黑山老妖不惊反喜,惨绿中透着红的妖力绵绵不绝,化作一只只大掌,向那颗蓝色珠子抓去。
“小狐狸,你终究是忍不住了!这内丹光华内敛,不少于八百年道行,好!很好!嘿嘿,你既然将它吐了出来,便不用再收回去了,姥姥替你保管!”
妖修的一身妖力精华,全在这一颗性命交修的内丹上,失了内丹,怕是立刻打回原形,变为普通的野兽。所以,不到万不得已,没有一个妖修会将自己的内丹放出来,哪怕那是它们最强大的手段。

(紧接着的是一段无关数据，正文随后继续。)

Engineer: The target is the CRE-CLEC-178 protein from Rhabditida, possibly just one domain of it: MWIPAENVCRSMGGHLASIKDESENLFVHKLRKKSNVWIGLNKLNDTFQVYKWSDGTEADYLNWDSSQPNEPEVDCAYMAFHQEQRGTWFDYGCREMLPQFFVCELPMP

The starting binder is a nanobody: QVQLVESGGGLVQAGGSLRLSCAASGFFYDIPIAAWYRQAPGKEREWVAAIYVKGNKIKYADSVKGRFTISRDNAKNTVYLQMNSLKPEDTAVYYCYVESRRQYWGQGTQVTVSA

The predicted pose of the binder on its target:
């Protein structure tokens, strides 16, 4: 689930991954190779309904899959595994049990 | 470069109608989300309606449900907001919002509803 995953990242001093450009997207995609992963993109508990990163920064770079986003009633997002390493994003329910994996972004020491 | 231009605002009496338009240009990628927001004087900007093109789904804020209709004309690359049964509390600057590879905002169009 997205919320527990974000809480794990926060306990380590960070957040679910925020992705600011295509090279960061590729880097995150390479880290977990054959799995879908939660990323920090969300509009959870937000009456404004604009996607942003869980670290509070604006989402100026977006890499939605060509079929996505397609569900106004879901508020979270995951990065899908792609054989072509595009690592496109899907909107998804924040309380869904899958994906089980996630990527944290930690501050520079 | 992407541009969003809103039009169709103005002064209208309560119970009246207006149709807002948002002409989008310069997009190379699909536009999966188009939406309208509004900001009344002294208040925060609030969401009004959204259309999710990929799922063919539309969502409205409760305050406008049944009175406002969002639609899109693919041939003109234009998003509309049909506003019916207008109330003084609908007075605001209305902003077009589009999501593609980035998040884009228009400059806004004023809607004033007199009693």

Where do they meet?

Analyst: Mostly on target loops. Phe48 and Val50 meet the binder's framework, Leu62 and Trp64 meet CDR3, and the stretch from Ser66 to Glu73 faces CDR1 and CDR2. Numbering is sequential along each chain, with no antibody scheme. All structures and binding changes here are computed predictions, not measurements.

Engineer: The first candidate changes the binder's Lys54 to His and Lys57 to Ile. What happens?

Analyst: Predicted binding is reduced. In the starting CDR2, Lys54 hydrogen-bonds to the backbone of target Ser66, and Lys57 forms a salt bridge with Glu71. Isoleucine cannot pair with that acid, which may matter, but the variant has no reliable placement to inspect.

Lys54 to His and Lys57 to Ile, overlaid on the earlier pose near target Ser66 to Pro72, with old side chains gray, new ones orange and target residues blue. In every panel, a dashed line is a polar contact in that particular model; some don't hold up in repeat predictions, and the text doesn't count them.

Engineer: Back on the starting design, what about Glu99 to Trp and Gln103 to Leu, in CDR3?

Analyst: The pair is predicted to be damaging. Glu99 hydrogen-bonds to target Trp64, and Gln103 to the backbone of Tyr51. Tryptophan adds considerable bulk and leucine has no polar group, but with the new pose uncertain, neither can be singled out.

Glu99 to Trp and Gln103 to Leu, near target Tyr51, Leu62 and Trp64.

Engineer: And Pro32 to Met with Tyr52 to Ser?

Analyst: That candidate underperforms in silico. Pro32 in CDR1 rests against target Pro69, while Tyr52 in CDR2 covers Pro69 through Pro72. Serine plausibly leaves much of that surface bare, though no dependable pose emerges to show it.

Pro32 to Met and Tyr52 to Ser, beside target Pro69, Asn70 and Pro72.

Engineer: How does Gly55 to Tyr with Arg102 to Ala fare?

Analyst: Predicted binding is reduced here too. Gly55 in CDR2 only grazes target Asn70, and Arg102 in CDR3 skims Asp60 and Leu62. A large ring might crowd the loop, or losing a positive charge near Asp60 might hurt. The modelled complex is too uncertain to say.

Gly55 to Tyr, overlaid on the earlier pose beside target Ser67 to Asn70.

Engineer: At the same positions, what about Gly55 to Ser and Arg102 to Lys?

一旦放出内丹,便是到了生死存亡、孤注一掷的拼命时候了。
“阿弥陀佛!”
眼看着黑山老妖就要拿下白狐内丹,忽然一声佛号隐隐传来,金色的佛光灿然一亮。
作者有话要说:晚了些,有些卡文。。。
☆、狐诱
“啊!”
黑山老妖一声惨叫,澎湃的妖力遇上佛光,像是冰雪浇上了沸水,飞快地消融着。惨绿中透着红的妖力扭曲着,内中隐约现出一张张狰狞的人脸,尖声嚎叫着散去。
“金山寺的臭和尚!”黑山老妖厉叫一声,卷起滚滚妖云,舍了半截扎在地上的根须,逃遁而去。

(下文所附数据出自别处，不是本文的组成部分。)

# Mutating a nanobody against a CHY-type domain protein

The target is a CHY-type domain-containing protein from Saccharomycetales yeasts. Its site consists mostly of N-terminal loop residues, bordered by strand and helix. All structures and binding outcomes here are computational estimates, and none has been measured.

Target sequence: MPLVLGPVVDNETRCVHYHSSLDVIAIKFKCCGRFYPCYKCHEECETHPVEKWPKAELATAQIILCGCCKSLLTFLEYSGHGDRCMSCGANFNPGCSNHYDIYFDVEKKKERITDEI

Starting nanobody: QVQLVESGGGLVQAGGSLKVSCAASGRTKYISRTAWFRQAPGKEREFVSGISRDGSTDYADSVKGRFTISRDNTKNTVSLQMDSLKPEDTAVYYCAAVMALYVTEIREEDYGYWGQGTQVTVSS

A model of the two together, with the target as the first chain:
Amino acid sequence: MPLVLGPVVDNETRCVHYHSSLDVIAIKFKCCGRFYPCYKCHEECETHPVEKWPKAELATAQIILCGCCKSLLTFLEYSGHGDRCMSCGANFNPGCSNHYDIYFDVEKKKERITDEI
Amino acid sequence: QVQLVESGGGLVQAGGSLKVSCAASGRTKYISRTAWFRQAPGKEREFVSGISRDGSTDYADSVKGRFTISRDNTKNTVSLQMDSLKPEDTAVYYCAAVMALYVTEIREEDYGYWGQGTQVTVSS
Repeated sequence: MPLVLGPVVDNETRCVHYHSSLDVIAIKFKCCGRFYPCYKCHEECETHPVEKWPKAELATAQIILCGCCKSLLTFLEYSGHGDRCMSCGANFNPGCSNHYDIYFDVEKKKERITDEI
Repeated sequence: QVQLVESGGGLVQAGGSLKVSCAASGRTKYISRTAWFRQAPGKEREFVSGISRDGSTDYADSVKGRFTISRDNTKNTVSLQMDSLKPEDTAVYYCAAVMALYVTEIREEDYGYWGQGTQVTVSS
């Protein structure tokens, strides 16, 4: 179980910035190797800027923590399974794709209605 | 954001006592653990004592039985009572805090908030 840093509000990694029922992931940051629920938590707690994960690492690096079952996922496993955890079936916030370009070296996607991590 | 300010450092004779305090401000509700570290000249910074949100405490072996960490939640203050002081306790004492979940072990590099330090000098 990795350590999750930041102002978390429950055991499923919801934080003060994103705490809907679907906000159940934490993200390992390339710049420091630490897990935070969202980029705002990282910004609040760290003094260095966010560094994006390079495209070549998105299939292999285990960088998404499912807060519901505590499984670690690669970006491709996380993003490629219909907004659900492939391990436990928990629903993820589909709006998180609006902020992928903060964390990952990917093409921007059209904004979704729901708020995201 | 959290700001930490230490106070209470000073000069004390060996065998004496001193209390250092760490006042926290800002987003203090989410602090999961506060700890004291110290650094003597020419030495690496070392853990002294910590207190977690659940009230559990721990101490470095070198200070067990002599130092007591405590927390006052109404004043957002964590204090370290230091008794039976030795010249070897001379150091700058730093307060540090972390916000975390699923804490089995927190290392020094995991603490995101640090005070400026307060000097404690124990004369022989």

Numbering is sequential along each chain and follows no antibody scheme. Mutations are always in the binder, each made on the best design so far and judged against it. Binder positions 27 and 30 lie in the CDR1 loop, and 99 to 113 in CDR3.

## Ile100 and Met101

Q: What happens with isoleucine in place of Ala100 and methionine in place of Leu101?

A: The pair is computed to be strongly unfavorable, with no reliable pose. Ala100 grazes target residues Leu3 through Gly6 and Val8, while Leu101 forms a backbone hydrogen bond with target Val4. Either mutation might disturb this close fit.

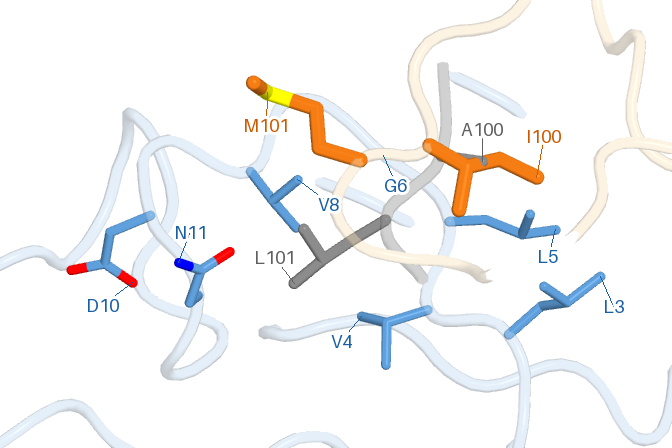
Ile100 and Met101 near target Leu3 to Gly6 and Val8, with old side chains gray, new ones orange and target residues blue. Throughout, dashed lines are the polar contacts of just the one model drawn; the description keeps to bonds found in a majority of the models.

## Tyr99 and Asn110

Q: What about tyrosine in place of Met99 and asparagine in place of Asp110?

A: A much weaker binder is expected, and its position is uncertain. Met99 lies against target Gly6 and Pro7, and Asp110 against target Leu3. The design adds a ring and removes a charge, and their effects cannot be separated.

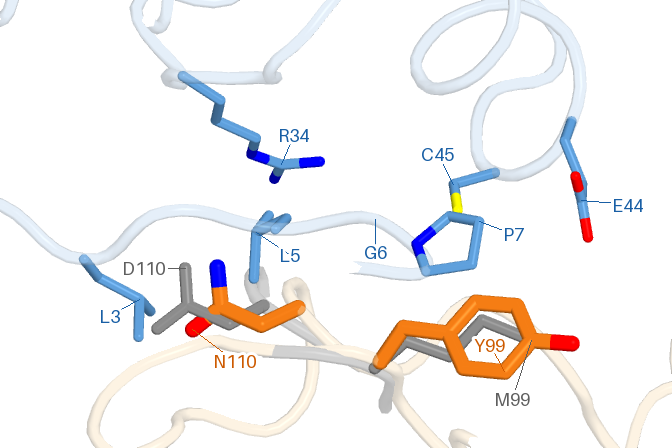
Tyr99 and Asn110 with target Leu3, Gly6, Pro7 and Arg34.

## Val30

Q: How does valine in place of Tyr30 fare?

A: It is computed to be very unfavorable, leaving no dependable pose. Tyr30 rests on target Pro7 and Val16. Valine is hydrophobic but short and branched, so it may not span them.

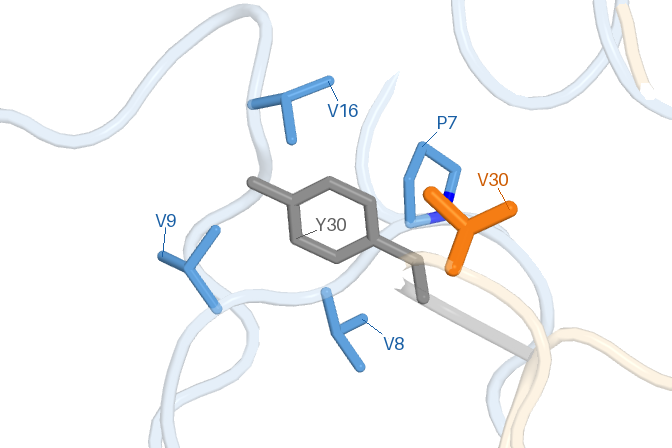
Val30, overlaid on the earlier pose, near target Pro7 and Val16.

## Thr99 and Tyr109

来人一身纯正佛光,人未至,仅仅凭着外泄的气息,便伤到了黑山老妖,将它轻松惊走,并逼着它舍弃了部分本体,虽则有佛光克制妖力的关系,却也可见其威势。
那颗属于灵狐的蓝色内丹,没有了黑山老妖拉扯抢夺,被灵狐轻易收回。
吞下内丹,灵狐呜咽一声,受到黑山老妖与佛光双重影响,口中喷吐出鲜红的血花。四蹄着地,它“呼哧呼哧”急喘了两声,忌惮惊恐地瞧了佛光的来处一眼,转身向着相反的方向疾奔,两三下便消失在夜幕中。
“阿弥陀佛!”
一名身着白色僧袍,手握一串檀香佛珠,眉目俊秀的年轻和尚,轻飘飘地落地,站在了两妖相斗的场中。
他一身气息平和宁静,只这么站着,便让周围残留的妖气纷纷消散,半刻钟后,除了两妖相斗留下的狼籍,其他的再瞧不出来。

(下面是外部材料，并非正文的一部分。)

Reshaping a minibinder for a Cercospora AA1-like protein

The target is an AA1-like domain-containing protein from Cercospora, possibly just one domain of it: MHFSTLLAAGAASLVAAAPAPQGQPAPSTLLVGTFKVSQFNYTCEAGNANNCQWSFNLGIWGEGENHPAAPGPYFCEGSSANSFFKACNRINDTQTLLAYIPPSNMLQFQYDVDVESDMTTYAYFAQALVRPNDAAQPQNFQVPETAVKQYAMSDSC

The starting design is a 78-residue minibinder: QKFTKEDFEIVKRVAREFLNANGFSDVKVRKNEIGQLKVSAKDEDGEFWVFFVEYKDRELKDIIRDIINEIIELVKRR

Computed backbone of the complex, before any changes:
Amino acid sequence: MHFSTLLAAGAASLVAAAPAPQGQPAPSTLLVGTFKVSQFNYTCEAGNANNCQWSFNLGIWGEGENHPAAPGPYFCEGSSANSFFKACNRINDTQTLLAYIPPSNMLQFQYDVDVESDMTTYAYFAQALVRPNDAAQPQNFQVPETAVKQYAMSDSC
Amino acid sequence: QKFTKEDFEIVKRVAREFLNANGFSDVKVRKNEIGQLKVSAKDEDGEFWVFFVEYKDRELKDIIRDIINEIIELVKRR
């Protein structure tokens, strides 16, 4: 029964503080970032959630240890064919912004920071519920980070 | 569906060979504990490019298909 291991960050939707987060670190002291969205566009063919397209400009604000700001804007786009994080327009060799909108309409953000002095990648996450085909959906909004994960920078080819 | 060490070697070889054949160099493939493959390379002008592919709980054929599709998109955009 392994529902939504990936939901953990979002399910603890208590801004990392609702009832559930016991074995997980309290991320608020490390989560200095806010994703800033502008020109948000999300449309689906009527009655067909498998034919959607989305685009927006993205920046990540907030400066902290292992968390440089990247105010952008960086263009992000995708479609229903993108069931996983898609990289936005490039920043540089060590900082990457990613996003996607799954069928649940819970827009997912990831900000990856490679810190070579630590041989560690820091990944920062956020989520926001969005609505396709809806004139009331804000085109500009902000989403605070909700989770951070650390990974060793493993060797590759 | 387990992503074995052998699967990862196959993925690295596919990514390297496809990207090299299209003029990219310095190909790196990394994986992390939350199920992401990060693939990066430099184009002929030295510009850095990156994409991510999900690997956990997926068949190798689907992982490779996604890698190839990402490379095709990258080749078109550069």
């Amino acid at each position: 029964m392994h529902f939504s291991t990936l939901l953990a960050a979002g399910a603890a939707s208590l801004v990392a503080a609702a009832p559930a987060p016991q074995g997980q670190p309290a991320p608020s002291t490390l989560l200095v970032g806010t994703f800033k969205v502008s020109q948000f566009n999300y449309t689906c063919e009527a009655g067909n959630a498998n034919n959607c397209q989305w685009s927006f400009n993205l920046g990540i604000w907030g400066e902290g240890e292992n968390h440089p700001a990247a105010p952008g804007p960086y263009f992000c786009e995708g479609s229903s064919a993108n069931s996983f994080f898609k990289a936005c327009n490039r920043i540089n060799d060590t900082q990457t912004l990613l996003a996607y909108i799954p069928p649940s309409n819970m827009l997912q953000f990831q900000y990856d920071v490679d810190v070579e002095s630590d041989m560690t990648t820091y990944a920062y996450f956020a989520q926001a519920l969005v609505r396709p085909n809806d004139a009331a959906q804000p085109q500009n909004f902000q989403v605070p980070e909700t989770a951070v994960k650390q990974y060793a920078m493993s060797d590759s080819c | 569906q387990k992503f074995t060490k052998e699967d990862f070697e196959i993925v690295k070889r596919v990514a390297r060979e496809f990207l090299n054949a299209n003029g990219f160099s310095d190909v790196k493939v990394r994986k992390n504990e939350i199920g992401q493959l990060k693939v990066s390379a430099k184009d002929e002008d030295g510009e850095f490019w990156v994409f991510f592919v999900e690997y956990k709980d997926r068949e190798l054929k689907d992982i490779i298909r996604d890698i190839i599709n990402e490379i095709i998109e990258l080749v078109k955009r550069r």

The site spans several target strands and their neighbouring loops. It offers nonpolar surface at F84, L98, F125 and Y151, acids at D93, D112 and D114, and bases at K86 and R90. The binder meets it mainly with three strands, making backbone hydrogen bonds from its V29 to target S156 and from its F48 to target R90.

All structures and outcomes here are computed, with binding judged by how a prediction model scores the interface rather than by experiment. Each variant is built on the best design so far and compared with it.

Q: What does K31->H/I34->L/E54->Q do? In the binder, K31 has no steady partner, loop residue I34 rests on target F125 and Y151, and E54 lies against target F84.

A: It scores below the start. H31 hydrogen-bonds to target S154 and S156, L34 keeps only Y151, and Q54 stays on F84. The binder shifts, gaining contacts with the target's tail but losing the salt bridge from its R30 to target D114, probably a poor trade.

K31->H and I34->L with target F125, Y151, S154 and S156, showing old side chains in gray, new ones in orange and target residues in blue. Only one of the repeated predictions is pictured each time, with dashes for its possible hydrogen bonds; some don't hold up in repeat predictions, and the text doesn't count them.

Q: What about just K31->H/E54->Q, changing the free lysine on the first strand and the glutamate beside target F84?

英宁与马昱两人掩藏在树后,这时候却有些骑虎难下,出来不是,不出来也不是。好在未等他们做出决定,那年轻和尚轻轻地扫了两人的藏身地一眼,飘然而去。
“走了。”马昱嘘出一口气,从树后走了出来,慢慢地踱到方才那和尚站着的位置。
英宁行至马昱身侧,瞧着四下里因着两妖相斗,变得坑洼的土地,折断的树木,以及黑山老妖留下的那一截树根。当然,被黑山老妖舍弃后,它已经成了一截普通的枯树枝。
沉默了一会儿,英宁淡淡开口,“他发现我们了。”
“发现又如何?”马昱一挑眉,“他拜他的佛,咱们修咱们的道,两不相干,总也不能平白无故找事。如若真要做过一场,你我联手,不见得便惧了他!”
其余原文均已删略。